Listed records:
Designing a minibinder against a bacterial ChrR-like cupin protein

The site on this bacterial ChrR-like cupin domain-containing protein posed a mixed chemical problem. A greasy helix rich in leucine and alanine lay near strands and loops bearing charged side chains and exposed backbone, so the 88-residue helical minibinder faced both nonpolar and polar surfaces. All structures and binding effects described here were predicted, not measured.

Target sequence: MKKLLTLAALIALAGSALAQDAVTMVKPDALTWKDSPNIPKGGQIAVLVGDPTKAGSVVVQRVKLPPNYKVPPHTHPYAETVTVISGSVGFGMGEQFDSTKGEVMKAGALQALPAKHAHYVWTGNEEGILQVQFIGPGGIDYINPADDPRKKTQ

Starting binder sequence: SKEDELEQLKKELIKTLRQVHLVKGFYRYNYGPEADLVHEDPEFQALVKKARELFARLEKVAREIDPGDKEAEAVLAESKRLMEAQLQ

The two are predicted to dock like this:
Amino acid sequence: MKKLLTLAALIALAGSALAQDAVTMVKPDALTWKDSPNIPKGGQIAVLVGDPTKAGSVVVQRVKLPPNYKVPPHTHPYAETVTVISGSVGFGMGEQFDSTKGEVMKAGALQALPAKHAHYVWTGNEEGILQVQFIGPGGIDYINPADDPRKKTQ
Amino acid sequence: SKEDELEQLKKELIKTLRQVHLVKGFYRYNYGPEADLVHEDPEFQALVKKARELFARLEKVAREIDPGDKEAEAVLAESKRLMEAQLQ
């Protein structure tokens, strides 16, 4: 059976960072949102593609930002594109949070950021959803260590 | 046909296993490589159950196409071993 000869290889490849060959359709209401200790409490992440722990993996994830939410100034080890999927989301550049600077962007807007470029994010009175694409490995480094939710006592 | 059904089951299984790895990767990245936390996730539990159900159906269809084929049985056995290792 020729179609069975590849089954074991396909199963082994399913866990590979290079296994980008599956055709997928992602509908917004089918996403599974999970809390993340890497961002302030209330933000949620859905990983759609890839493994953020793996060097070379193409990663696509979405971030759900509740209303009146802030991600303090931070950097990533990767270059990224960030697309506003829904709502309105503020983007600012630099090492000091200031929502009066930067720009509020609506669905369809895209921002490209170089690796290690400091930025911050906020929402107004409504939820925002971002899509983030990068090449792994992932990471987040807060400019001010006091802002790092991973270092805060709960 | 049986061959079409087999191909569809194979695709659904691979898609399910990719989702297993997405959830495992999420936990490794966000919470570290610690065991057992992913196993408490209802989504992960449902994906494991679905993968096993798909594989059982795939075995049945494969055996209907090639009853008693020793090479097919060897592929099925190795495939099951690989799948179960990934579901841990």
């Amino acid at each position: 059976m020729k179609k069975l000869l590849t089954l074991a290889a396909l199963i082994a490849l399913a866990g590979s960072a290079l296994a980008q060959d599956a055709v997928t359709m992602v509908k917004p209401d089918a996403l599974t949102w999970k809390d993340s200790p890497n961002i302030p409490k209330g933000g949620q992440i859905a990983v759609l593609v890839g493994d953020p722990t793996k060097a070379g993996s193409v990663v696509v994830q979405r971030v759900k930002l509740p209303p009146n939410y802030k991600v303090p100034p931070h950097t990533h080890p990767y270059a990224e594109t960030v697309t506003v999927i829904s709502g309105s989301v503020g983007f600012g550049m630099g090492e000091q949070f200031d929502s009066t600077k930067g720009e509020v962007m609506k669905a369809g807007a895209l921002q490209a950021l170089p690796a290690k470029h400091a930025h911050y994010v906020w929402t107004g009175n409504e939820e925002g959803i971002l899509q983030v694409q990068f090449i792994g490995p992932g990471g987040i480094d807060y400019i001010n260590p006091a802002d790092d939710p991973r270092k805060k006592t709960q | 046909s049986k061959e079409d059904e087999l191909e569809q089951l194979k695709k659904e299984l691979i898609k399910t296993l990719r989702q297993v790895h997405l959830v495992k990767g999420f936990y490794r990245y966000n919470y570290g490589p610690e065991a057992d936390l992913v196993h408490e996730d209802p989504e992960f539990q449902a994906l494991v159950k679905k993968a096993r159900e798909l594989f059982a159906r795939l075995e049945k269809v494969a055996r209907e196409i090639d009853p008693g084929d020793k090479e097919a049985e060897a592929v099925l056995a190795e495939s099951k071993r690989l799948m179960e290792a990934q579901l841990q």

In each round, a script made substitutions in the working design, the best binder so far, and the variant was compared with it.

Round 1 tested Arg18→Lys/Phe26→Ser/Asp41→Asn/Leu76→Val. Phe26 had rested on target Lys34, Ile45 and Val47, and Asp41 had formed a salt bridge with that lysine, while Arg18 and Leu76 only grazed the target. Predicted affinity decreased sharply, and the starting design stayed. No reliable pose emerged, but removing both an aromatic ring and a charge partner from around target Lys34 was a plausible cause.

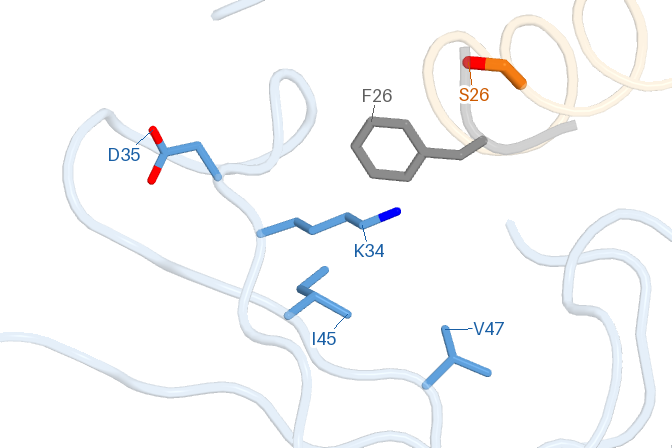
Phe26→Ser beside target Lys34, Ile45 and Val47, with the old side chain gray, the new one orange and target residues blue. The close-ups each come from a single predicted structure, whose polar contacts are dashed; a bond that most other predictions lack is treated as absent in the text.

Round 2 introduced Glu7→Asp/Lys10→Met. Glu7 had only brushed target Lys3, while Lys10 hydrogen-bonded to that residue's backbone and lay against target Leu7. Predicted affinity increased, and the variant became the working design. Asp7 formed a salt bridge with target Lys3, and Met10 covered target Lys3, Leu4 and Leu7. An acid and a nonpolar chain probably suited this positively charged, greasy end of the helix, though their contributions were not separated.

...

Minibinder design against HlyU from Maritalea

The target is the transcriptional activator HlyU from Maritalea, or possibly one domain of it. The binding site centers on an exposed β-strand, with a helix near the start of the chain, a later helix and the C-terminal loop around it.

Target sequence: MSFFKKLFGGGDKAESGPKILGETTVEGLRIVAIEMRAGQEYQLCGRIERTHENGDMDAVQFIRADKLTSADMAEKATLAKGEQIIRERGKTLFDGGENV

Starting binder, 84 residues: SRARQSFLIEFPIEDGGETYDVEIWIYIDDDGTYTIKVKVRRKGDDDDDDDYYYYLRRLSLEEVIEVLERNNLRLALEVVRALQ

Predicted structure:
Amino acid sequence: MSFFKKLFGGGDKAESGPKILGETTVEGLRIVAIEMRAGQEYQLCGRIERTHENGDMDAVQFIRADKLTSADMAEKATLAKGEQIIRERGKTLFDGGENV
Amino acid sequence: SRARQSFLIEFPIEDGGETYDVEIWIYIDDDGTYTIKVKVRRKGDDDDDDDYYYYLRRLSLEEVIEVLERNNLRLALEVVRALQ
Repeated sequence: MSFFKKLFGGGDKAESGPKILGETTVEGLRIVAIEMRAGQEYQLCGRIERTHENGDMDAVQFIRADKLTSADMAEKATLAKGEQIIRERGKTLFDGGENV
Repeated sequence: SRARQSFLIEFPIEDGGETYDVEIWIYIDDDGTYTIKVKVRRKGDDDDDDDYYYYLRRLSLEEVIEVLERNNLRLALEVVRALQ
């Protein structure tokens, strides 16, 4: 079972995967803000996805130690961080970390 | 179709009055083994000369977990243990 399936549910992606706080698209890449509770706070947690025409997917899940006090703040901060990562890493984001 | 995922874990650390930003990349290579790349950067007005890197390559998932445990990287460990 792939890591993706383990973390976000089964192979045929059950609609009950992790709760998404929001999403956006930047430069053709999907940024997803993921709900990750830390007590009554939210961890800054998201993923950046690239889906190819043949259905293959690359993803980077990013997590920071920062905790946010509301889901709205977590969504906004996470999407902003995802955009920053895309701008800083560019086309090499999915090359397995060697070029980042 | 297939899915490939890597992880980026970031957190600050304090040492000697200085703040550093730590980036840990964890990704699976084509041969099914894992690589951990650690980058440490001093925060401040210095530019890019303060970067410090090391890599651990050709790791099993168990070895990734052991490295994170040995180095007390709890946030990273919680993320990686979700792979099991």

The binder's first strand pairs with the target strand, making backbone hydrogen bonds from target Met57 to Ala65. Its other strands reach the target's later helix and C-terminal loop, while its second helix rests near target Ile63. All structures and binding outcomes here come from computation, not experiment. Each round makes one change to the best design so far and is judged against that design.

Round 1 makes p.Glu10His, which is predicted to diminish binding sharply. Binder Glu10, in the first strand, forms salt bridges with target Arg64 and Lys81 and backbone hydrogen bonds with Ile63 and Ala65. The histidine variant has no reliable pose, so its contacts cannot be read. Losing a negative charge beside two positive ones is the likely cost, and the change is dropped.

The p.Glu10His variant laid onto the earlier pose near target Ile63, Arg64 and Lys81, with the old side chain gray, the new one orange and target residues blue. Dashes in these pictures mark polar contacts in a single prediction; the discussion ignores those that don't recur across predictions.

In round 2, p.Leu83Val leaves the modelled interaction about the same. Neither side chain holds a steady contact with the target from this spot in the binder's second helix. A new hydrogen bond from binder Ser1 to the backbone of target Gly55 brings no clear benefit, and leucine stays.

* * *

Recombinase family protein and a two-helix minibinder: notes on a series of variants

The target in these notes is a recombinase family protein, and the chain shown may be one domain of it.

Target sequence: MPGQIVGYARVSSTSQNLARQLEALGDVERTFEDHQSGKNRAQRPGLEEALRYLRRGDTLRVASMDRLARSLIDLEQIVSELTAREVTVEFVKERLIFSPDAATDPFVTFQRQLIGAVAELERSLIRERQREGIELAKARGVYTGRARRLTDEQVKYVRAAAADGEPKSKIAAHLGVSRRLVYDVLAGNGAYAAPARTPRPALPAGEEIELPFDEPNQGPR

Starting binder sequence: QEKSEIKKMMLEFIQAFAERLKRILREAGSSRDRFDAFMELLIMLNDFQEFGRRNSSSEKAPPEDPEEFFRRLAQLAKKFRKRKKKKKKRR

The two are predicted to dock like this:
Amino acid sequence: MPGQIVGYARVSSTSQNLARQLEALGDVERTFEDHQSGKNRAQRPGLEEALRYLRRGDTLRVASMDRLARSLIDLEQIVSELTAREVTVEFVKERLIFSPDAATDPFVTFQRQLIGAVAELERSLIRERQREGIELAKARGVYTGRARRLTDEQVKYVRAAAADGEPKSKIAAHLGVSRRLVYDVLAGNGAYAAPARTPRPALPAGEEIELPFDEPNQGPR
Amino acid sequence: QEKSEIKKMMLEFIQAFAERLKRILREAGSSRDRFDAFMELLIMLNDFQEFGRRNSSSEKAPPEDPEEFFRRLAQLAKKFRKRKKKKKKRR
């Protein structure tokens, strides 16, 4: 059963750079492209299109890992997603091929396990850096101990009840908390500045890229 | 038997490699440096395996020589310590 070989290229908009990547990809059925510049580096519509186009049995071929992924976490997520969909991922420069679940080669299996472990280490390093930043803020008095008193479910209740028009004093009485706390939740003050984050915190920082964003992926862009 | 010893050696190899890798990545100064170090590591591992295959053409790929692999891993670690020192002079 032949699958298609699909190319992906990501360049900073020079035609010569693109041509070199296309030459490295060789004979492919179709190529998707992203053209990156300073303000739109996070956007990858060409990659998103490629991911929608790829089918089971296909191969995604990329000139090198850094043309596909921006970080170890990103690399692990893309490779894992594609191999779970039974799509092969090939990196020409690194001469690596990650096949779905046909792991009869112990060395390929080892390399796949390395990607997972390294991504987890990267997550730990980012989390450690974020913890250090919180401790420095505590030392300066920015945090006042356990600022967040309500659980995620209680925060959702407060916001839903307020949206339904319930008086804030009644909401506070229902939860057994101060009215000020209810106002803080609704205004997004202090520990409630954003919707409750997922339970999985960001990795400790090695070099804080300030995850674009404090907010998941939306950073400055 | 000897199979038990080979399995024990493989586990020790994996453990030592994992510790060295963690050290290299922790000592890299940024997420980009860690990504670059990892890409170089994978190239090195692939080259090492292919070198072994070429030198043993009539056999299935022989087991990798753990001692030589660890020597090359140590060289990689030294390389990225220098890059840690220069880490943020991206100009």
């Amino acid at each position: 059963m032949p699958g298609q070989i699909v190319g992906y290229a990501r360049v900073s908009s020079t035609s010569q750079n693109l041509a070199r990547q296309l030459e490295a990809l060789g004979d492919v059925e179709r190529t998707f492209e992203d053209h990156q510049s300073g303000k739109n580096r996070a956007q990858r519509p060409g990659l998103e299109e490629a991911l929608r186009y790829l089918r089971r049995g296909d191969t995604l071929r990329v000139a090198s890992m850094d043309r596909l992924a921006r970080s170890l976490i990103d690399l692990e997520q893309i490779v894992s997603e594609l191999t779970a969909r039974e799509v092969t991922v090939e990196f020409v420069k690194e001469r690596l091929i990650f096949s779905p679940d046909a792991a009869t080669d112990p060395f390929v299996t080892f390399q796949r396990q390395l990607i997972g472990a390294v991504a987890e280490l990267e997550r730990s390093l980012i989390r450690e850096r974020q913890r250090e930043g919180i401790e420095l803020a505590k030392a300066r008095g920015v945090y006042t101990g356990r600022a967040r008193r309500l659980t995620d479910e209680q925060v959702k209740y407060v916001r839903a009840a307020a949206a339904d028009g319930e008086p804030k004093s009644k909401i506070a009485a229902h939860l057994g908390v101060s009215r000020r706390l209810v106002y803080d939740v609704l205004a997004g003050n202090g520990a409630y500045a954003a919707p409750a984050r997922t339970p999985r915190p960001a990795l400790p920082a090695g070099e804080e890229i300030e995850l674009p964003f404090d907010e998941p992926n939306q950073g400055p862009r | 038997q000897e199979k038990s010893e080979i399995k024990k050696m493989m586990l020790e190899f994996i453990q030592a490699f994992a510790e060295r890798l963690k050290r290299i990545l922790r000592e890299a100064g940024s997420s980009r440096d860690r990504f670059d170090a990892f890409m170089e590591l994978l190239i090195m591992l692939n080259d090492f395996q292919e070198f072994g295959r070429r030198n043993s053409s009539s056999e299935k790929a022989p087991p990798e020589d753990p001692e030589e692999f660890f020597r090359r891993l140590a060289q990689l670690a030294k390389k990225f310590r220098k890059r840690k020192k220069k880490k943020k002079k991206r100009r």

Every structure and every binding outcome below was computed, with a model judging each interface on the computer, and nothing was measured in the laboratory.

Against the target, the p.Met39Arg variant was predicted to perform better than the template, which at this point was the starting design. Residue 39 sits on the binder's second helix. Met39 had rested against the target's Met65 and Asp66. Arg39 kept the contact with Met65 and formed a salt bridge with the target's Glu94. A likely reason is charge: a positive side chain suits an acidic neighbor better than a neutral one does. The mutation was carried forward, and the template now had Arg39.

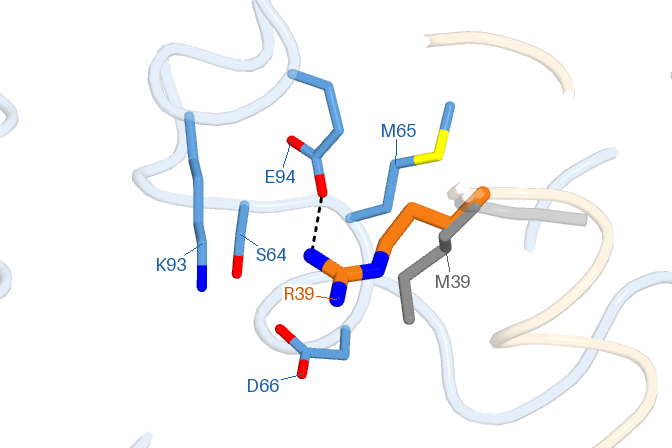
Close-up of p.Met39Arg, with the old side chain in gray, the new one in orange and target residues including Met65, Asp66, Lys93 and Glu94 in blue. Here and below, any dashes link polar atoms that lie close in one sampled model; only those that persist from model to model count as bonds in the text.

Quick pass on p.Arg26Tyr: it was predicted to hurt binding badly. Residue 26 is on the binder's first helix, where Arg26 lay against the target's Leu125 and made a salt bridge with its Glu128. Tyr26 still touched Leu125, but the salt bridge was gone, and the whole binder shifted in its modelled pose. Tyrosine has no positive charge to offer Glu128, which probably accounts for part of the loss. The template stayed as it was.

Work required:
Report back each line in the material above that contains the string "text".

Response to the exercise:
Phe26→Ser beside target Lys34, Ile45 and Val47, with the old side chain gray, the new one orange and target residues blue. The close-ups each come from a single predicted structure, whose polar contacts are dashed; a bond that most other predictions lack is treated as absent in the text.
Close-up of p.Met39Arg, with the old side chain in gray, the new one in orange and target residues including Met65, Asp66, Lys93 and Glu94 in blue. Here and below, any dashes link polar atoms that lie close in one sampled model; only those that persist from model to model count as bonds in the text.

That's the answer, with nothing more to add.